When metastatic ipsilateral central lymph nodes from thyroid cancer are identified pre- or intraoperatively (cN1a), ipsilateral central lymph node dissection should be performed concomitantly with thyroidectomy. When the patient is N1a on one side, contralateral prophylactic central lymph node dissection can also be considered. Prophylactic ipsilateral lymph dissection is not recommended. Ipsilateral compartment lymph node dissection is recommended in the corresponding sector for treatment of thyroid cancer with lymph node involvement (cN1b).
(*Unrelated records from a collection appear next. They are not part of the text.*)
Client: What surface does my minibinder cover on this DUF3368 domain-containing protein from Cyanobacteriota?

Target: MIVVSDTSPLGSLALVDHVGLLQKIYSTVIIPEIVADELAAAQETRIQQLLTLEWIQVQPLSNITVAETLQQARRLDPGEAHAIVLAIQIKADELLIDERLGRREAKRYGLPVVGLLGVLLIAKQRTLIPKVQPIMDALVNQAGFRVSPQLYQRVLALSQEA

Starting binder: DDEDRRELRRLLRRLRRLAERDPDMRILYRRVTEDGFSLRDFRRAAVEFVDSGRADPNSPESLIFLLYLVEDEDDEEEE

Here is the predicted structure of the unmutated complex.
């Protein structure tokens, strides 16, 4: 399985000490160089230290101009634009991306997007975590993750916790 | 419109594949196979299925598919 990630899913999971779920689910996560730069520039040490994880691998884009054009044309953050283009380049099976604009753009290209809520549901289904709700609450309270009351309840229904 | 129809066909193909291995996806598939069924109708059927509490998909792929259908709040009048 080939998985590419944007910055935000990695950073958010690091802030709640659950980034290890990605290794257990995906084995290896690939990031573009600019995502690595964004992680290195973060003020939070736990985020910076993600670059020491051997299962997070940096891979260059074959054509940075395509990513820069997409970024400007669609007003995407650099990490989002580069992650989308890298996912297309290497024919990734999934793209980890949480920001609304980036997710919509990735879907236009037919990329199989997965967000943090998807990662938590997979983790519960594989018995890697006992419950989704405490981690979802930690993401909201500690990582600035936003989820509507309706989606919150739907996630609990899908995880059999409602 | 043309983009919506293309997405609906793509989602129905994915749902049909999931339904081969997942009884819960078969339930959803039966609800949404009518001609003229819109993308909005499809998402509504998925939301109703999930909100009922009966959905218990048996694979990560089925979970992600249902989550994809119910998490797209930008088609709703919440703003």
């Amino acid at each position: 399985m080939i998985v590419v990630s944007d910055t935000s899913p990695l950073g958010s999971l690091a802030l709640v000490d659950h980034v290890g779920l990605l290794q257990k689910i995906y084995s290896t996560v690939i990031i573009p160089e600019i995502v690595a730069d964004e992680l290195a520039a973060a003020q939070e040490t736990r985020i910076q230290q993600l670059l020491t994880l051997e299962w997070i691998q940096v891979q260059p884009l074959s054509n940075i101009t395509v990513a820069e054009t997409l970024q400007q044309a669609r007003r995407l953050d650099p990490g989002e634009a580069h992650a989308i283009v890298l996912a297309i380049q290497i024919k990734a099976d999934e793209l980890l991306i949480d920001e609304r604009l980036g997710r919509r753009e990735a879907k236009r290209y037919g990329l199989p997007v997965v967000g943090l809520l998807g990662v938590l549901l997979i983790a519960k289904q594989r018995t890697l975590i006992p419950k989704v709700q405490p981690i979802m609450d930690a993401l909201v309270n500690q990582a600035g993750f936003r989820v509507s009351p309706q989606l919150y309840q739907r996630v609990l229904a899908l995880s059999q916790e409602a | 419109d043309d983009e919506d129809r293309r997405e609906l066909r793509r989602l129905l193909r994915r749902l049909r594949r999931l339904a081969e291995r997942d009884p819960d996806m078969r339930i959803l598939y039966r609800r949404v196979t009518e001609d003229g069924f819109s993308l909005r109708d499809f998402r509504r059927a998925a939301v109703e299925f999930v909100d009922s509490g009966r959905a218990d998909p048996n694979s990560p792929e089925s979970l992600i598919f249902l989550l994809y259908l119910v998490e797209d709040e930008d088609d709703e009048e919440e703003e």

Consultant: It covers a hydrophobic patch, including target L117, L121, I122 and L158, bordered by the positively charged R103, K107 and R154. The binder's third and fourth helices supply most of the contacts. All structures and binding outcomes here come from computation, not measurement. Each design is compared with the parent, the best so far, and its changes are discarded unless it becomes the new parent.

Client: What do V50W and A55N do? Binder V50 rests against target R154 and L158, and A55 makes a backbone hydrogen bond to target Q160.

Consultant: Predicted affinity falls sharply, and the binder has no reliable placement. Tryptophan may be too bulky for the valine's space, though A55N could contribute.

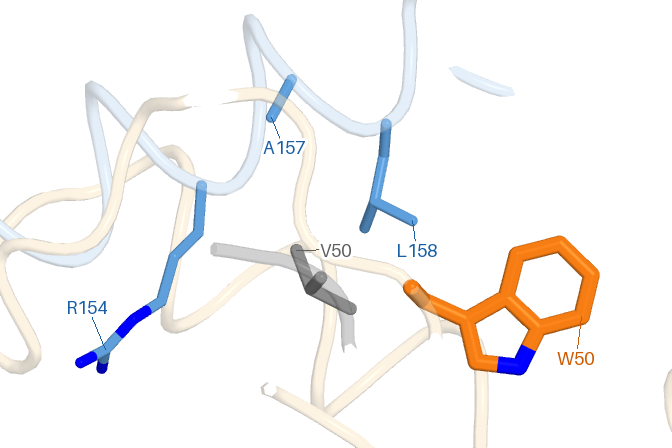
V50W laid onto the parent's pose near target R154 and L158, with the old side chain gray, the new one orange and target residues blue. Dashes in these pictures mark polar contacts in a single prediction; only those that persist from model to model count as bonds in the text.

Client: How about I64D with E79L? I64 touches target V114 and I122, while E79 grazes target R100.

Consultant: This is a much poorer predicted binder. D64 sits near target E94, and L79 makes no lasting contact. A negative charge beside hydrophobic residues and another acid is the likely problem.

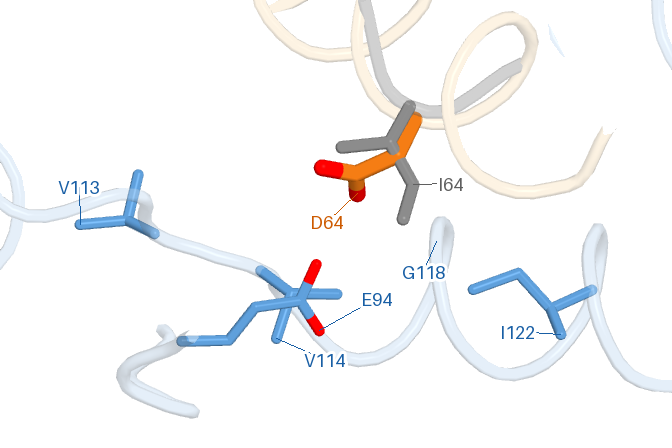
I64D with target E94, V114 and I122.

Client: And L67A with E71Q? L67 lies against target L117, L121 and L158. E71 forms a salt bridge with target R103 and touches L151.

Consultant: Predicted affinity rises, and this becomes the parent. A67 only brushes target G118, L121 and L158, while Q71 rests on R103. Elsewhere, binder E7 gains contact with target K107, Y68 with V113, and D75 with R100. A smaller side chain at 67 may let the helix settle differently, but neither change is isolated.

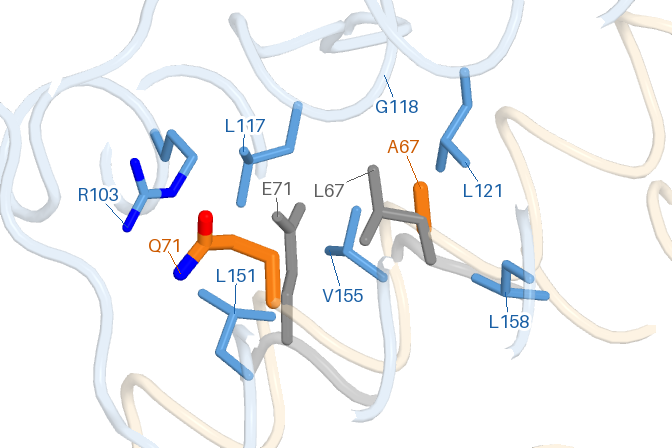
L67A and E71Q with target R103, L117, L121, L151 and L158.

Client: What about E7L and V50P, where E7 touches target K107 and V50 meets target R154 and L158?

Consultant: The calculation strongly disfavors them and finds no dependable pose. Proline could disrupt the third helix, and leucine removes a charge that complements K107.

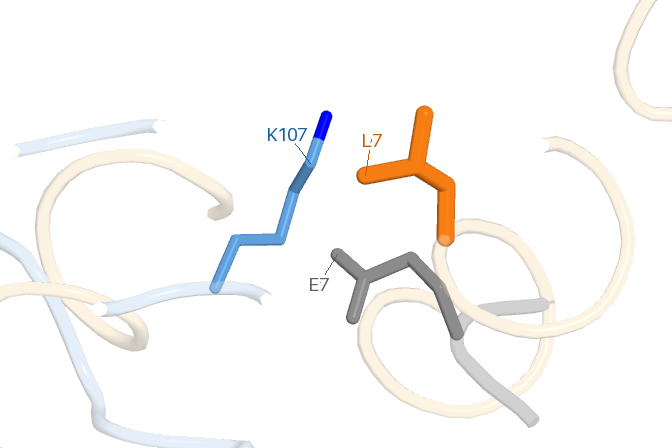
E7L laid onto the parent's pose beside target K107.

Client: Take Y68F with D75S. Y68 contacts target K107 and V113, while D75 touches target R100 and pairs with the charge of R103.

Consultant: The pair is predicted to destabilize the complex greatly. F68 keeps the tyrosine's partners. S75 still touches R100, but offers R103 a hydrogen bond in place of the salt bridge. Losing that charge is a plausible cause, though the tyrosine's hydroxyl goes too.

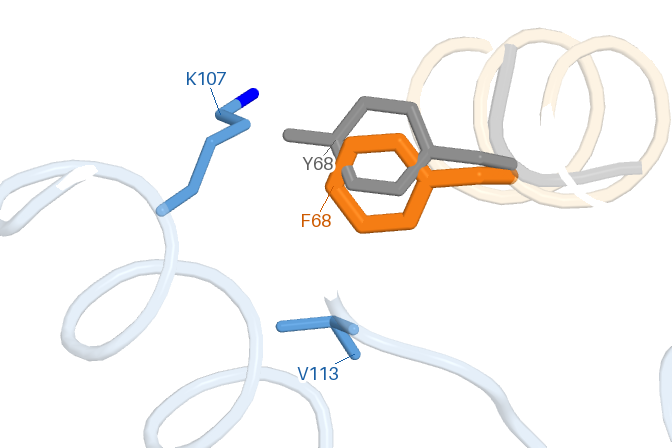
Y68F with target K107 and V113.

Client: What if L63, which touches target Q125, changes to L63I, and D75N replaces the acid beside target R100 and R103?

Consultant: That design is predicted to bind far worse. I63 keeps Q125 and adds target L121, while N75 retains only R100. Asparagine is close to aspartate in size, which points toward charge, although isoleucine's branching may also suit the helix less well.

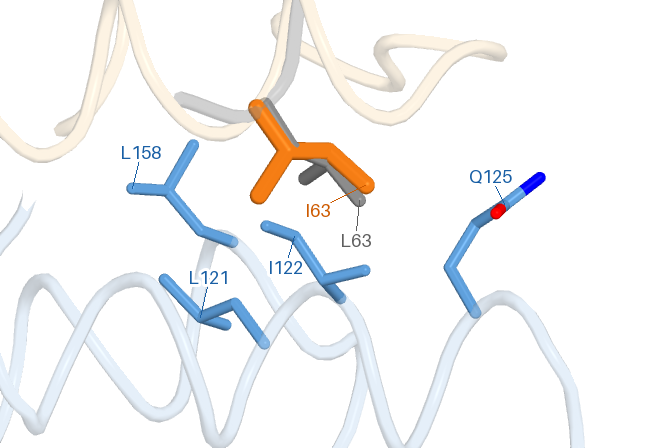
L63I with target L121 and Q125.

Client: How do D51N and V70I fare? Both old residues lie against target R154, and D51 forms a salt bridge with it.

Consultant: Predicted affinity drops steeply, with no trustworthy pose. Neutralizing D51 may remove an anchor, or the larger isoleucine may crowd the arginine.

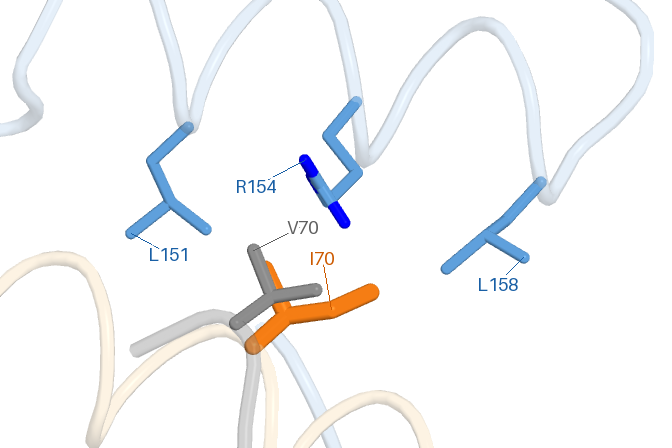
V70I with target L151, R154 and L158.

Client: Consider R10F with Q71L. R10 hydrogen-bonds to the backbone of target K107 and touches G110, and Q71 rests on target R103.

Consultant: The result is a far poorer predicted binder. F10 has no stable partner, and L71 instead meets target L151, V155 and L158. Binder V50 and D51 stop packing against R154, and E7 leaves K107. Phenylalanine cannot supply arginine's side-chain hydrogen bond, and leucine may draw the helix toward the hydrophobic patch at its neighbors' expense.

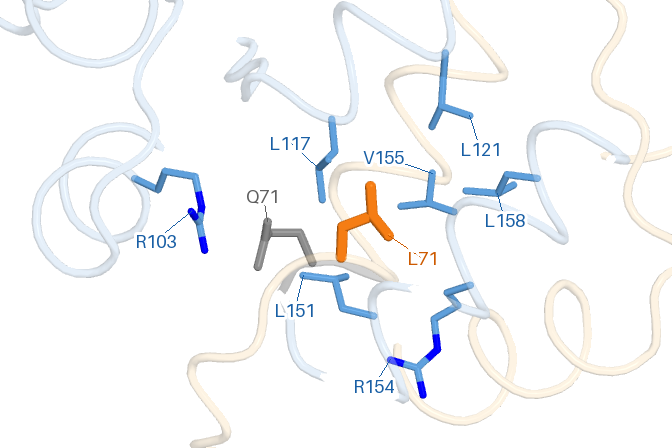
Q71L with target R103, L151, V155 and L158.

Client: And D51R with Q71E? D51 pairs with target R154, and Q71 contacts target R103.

Lymph node dissection can be limited to sectors III and IV when one of these sectors (or both) is involved and ultrasound does not demonstrate involvement of the other lateral sectors. Associated prophylactic lymph node dissection of sectors IIA and IIB is not recommended, while lymph node dissection of sector V (and exceptionally sector I) is indicated only when metastatic lymph nodes are proven. Prophylactic lymph node dissection of sector VB can be considered when positive lymph nodes are identified in sectors II, III and IV. When isolated metastatic lateral lymph nodes are identified (cN1b), prophylactic central (sector VI) lymph node dissection is recommended on the same side as the lateral compartment in addition to ipsilateral lateral lymph node compartment dissection. The level of evidence is insufficient to recommend prophylactic lateral lymph node dissection on the contralateral side for unilateral cN1b tumors. This type of lymph node dissection can be discussed for tumors that are at high risk of recurrence, bilateral tumors, in case of ipsilateral lateral lymph nodes > 3cm or in presence of > 4 metastatic lymph nodes in the central compartment.